Arguably, if not the source of a particular terrorist's "global reach,"
these nations act as the financial, intelligence and material facilitators
of that capability. In some cases, they may indeed act as instigators. The
"rogue-led" states also interconnect. North Korean ballistic missiles crop
up in Iran's arsenal.
Bush deserves kudos for his clarity of language. "States like
these, and their terrorist allies, constitute an axis of evil, arming to
threaten the peace of the world. ... The United States of America will not
permit the world's most dangerous regimes to threaten us with the world's
most destructive weapons."
The budget Bush proposed this week deserves kudos for clarity of
purpose. It is a serious budget for a serious war -- a just war that must be
fought, won and paid for.
The feckless and spineless appear to prefer a superficial war.

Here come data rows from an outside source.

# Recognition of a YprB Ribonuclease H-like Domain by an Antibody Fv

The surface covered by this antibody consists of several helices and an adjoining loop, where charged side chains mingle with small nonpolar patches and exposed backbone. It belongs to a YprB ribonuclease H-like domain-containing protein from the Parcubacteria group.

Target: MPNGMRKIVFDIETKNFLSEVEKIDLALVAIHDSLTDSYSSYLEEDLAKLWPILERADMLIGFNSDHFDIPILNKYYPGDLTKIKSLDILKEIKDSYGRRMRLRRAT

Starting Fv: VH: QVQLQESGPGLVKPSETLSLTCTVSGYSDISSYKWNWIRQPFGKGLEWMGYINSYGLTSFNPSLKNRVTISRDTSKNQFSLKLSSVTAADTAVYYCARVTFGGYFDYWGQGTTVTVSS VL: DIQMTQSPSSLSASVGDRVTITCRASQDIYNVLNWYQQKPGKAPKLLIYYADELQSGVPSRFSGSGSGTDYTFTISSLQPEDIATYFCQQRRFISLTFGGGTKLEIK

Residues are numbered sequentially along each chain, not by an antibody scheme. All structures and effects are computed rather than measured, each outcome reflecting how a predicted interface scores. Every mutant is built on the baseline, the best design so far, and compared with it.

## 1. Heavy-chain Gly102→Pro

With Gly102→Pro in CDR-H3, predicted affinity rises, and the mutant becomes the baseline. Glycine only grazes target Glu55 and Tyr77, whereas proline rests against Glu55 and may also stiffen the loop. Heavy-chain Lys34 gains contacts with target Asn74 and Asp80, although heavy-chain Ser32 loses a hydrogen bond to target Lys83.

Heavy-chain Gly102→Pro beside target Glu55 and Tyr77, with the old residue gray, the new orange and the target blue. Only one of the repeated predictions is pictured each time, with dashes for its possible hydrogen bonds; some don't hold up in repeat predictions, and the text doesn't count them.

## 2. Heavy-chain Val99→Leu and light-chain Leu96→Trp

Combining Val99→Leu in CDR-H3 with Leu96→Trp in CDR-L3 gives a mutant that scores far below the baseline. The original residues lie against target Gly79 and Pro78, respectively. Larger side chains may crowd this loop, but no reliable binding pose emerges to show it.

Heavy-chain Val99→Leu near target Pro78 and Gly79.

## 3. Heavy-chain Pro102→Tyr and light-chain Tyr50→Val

Superficial war was the coin of the last administration. Bill Clinton
offered bombast, declaring war against terrorism in 1998. Was that
rhetorical excess? A more apt description is words without deeds. Sept.r 11
demonstrates that the price for waging a superficial war is stiff.

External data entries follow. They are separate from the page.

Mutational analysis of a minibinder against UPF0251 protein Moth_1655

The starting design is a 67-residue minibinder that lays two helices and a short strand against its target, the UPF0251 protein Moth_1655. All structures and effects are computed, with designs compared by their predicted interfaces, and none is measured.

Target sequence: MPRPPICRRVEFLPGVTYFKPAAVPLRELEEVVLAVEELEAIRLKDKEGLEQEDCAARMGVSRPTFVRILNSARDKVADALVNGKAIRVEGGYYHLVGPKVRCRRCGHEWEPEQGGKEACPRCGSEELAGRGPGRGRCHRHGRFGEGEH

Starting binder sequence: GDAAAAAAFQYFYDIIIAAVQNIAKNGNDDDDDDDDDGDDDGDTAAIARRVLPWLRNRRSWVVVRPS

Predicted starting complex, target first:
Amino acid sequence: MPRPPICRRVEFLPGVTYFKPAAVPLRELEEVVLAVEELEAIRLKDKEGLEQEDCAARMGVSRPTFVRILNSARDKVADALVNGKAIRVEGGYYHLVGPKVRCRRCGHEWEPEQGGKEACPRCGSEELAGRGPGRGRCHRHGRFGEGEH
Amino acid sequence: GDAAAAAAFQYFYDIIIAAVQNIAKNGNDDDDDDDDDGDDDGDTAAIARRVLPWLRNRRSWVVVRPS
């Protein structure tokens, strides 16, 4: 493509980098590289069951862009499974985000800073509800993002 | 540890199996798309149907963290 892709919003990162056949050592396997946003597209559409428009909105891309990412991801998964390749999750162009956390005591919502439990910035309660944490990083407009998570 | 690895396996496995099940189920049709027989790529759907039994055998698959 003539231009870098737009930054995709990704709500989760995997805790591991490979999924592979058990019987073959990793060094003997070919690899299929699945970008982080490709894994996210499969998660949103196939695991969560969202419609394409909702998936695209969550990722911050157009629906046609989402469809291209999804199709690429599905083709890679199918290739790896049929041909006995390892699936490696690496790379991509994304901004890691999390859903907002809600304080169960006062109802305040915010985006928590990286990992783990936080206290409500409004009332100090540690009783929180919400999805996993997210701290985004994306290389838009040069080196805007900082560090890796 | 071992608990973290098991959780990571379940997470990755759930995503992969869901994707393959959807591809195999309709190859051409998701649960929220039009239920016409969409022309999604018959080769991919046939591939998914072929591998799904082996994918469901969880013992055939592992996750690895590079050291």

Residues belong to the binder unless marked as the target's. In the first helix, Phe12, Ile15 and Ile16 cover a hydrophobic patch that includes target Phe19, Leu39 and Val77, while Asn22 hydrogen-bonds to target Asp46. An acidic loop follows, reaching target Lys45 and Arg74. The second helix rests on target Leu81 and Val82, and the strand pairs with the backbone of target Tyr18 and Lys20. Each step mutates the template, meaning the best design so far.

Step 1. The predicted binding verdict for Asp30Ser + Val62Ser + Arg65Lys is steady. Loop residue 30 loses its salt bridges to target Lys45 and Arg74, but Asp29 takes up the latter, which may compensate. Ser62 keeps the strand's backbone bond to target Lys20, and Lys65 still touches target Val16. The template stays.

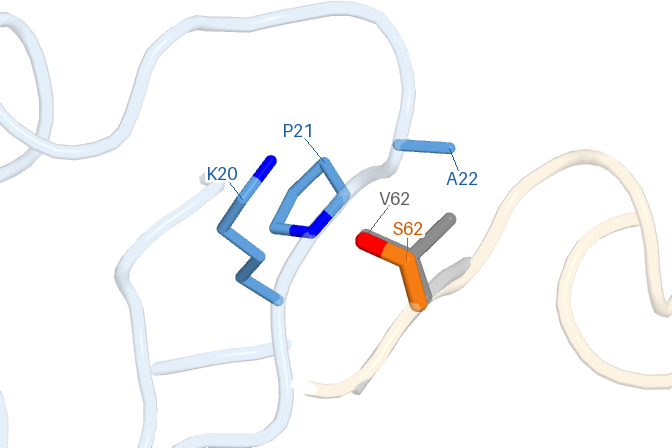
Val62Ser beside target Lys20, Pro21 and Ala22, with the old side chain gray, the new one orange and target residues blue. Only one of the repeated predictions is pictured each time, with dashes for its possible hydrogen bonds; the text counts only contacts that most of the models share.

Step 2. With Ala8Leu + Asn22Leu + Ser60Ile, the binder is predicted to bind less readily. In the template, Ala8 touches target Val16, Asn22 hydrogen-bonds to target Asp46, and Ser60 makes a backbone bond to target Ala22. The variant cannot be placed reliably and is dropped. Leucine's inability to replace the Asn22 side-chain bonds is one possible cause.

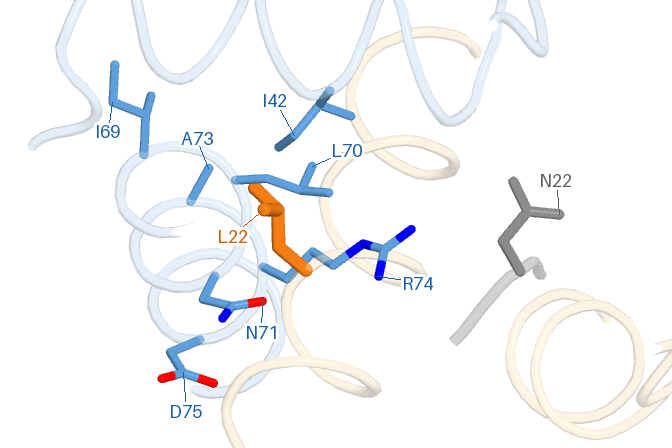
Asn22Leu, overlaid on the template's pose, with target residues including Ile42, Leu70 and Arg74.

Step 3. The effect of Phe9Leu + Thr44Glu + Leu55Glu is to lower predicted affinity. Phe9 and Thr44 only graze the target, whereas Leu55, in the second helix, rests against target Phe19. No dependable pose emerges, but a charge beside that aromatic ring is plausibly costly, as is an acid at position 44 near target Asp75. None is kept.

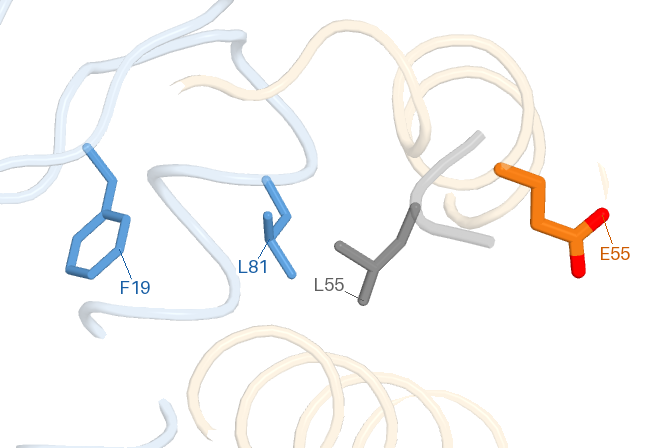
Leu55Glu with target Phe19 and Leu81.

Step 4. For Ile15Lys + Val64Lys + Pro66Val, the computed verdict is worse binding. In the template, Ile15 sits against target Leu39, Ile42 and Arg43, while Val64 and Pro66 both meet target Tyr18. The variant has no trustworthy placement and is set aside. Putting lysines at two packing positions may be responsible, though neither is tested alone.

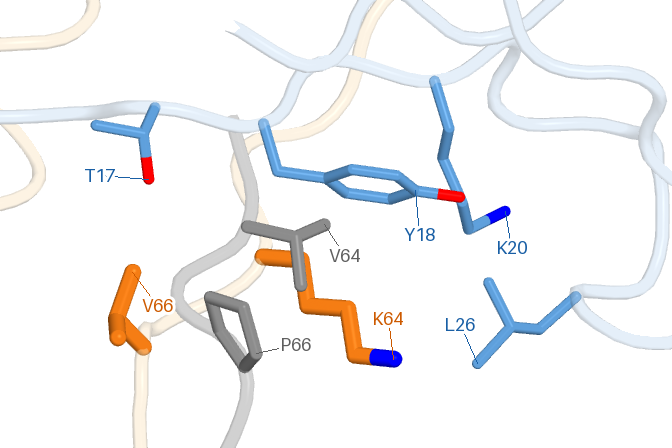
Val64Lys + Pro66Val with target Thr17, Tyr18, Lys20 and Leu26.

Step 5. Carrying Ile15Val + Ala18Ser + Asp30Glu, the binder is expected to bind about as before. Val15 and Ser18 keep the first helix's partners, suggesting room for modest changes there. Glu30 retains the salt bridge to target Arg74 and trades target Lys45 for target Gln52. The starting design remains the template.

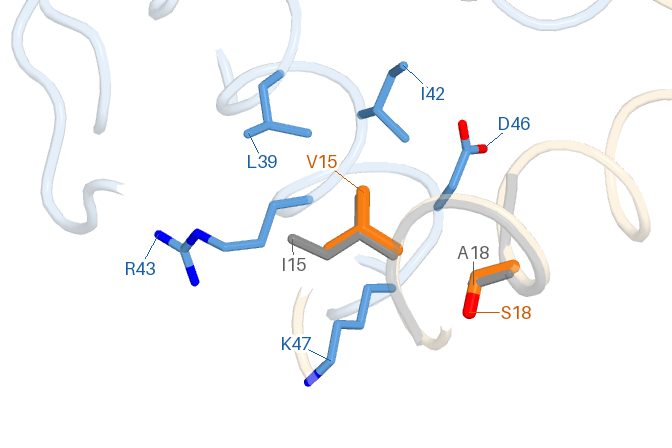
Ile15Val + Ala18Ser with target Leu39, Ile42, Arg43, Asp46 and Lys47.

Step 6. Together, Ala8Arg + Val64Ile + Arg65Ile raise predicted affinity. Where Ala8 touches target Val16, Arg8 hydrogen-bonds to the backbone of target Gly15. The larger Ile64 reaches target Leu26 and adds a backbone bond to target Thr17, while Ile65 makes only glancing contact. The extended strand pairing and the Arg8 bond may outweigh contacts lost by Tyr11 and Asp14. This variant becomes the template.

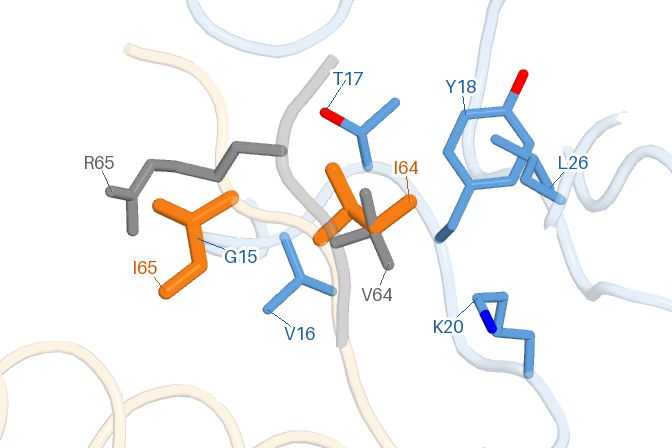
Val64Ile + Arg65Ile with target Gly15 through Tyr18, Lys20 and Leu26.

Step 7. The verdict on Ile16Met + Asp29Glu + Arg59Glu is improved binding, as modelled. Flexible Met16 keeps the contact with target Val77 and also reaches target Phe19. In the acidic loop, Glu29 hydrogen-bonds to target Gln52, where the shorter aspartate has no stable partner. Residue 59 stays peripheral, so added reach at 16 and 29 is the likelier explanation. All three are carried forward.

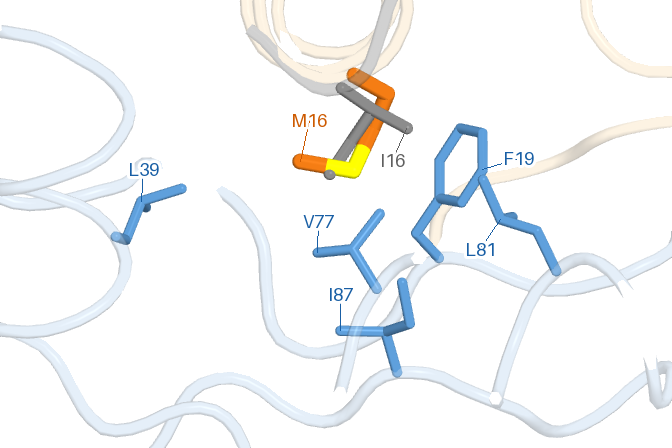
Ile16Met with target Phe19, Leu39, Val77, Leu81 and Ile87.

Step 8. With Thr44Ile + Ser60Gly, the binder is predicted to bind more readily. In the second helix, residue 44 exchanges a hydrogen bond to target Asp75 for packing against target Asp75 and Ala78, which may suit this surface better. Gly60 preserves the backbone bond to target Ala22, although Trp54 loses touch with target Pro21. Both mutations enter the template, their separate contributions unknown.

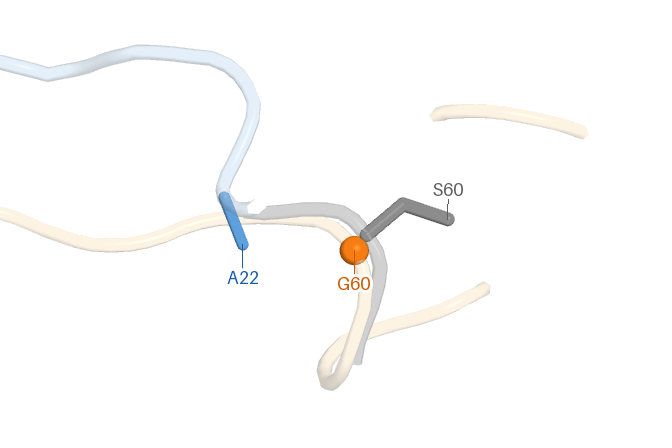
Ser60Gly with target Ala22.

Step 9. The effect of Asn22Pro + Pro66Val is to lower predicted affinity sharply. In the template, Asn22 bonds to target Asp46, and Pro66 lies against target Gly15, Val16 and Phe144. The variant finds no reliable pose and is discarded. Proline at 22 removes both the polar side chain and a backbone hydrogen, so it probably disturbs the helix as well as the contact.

In contrast, Bush provides leadership and budget. Naming the
names demonstrates that Bush is not going to fight a superficial war,
because the future price exacted by either terrorists or rogue-leaders using
WMD will be far too terrible.
Yet the feckless and spineless are shocked at President Bush
naming names.
They shouldn't be. Everyone knows who they are. Last fall,
Undersecretary of State John Bolton tabbed Iraq, Sudan, Libya, Syria, Iran
and North Korea as states possessing or pursuing bio-terror weapons. These
six dreg states have all served as entrepots for global terror
organizations -- sustaining them with men, money and guns. Bush was merely
drawing a finer bead, fingering the three chief culprits.
The administration clearly understands that Iran, North Korea
and Iraq represent distinct challenges. The Iranian people are sick of their
fundamentalist dictators. American political, economic and intelligence
operations will help support Iranians seeking democratic change. The
mullahs, however, have been given notice that the United States will no
longer accept their edgier capers, such as allowing Al Qaeda terrorists to
escape through Iran. North Korea is a basket case, but a basket case that
still prefers to proliferate rather than cooperate. The Bush message to
Pyongyang is to recalculate. Since Sept. 11, the gray zone for facilitating
terror has shrunk. The few millions Kim Jong Il's cohorts obtain from
selling weapons to terrorists could quickly turn their basket into a casket.
As for Iraq's Saddam Hussein, that particular hub of the "axis
of evil" will be broken by bombs and tanks. Put him on List E, the one for
dead dictators who will not be missed or mourned.